Campaigns around handwashing and other hygiene measures will also need to adapt to the realities of people’s living conditions. It makes little sense to ask people who have no running water to wash their hands regularly unless provisions are also made to fix this structural problem, as has been attempted in Kibera. More broadly, behavioral science tells us that people are likely to disregard advice that appears to not be targeted at “people like them,” making it doubly important to tailor any instructions to people’s lived realities. Advice needs to be realistic—perhaps people could indeed be asked to wear masks, and existing networks of small tailors supported to make them quickly and cheaply—but recognizing the limits on what is possible in crowded, less-sanitary settings will be important (if necessarily sobering).

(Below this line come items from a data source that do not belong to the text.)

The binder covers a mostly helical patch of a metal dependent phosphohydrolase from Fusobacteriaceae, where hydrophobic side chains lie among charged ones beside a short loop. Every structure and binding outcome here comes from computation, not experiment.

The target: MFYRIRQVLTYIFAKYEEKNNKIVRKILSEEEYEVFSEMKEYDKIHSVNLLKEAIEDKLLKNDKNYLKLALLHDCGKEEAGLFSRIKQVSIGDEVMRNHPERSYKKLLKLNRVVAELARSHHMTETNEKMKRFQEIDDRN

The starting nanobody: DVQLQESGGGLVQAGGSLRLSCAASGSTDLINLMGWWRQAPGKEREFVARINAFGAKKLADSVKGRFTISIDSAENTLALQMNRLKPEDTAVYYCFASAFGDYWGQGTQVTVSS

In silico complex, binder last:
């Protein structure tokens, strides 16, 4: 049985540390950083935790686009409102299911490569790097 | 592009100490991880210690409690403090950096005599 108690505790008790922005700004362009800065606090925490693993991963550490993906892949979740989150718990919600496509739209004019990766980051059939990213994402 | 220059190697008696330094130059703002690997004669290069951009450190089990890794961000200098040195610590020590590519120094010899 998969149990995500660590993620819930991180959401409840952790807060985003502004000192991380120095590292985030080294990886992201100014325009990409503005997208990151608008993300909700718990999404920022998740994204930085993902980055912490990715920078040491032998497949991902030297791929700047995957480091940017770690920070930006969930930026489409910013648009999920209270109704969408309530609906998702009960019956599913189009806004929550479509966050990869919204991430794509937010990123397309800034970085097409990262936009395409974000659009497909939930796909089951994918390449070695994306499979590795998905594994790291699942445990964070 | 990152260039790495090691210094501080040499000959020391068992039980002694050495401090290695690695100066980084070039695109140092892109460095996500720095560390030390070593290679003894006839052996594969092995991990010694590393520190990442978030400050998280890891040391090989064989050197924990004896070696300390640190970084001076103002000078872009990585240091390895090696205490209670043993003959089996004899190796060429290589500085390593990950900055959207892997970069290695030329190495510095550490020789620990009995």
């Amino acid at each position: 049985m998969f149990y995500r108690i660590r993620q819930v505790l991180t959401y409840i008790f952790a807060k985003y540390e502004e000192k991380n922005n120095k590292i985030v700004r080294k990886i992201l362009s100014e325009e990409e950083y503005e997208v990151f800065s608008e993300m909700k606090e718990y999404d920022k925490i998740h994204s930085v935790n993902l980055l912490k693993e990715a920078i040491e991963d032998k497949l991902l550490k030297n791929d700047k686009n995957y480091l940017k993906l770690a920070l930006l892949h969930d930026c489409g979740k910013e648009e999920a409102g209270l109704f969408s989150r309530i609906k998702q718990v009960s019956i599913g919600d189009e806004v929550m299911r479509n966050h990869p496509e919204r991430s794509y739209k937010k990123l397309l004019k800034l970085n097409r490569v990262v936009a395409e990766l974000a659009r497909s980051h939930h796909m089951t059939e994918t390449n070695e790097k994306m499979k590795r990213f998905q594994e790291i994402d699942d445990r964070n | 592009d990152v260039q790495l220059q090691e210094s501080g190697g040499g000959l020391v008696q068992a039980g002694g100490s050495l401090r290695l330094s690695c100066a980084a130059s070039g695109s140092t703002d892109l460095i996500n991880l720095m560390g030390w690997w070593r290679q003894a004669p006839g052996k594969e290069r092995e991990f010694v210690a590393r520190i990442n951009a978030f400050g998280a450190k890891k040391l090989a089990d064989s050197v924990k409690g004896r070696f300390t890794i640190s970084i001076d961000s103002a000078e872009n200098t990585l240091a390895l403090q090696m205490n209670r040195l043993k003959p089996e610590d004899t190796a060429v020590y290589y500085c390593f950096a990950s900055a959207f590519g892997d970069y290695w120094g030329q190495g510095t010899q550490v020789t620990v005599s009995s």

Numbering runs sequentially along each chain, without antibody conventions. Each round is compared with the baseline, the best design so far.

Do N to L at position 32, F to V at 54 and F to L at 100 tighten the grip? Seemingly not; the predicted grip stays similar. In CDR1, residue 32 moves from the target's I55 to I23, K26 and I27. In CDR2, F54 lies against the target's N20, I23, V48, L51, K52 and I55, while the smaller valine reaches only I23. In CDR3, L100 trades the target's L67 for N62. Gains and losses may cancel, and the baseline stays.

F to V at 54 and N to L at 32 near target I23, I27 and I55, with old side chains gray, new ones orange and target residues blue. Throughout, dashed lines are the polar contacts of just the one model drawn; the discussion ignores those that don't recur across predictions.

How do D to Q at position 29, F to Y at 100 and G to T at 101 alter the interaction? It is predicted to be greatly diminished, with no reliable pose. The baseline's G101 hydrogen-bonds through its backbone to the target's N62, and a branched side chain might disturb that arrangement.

Beyond adapting measures to local circumstances, developing countries need to recognize the extreme financial vulnerability of a large fraction of their working population, who often have even less of a buffer than poor people in richer countries. Mitigating the economic impact of widespread losses of income thus becomes doubly critical. Governments need to put in place systems to quickly get cash assistance to vulnerable households and groups by utilizing existing mechanisms for the provision of cash or in-kind support, such as direct transfers to bank accounts opened under financial inclusion drives, leveraging beneficiary lists for seasonal cash-for-work public works programs, and so on.

It makes little sense to ask people who have no running water to wash their hands regularly unless provisions are also made to fix this structural problem.

Ultimately, a crisis like the present one only underlines the importance of having invested in systems—whether primary health care, food and cash distribution systems, or plain administrative capacity—in more benign times. Governments that have done the hard work of setting these systems up have a much better chance of being able to handle the fallout from COVID-19 without immense pain to their poorer citizens than those that have postponed these important tasks or neglected them altogether.

Disclosure: Saugato Datta is an employee of ideas42, which is a founding partner of the Behavioral Scientist.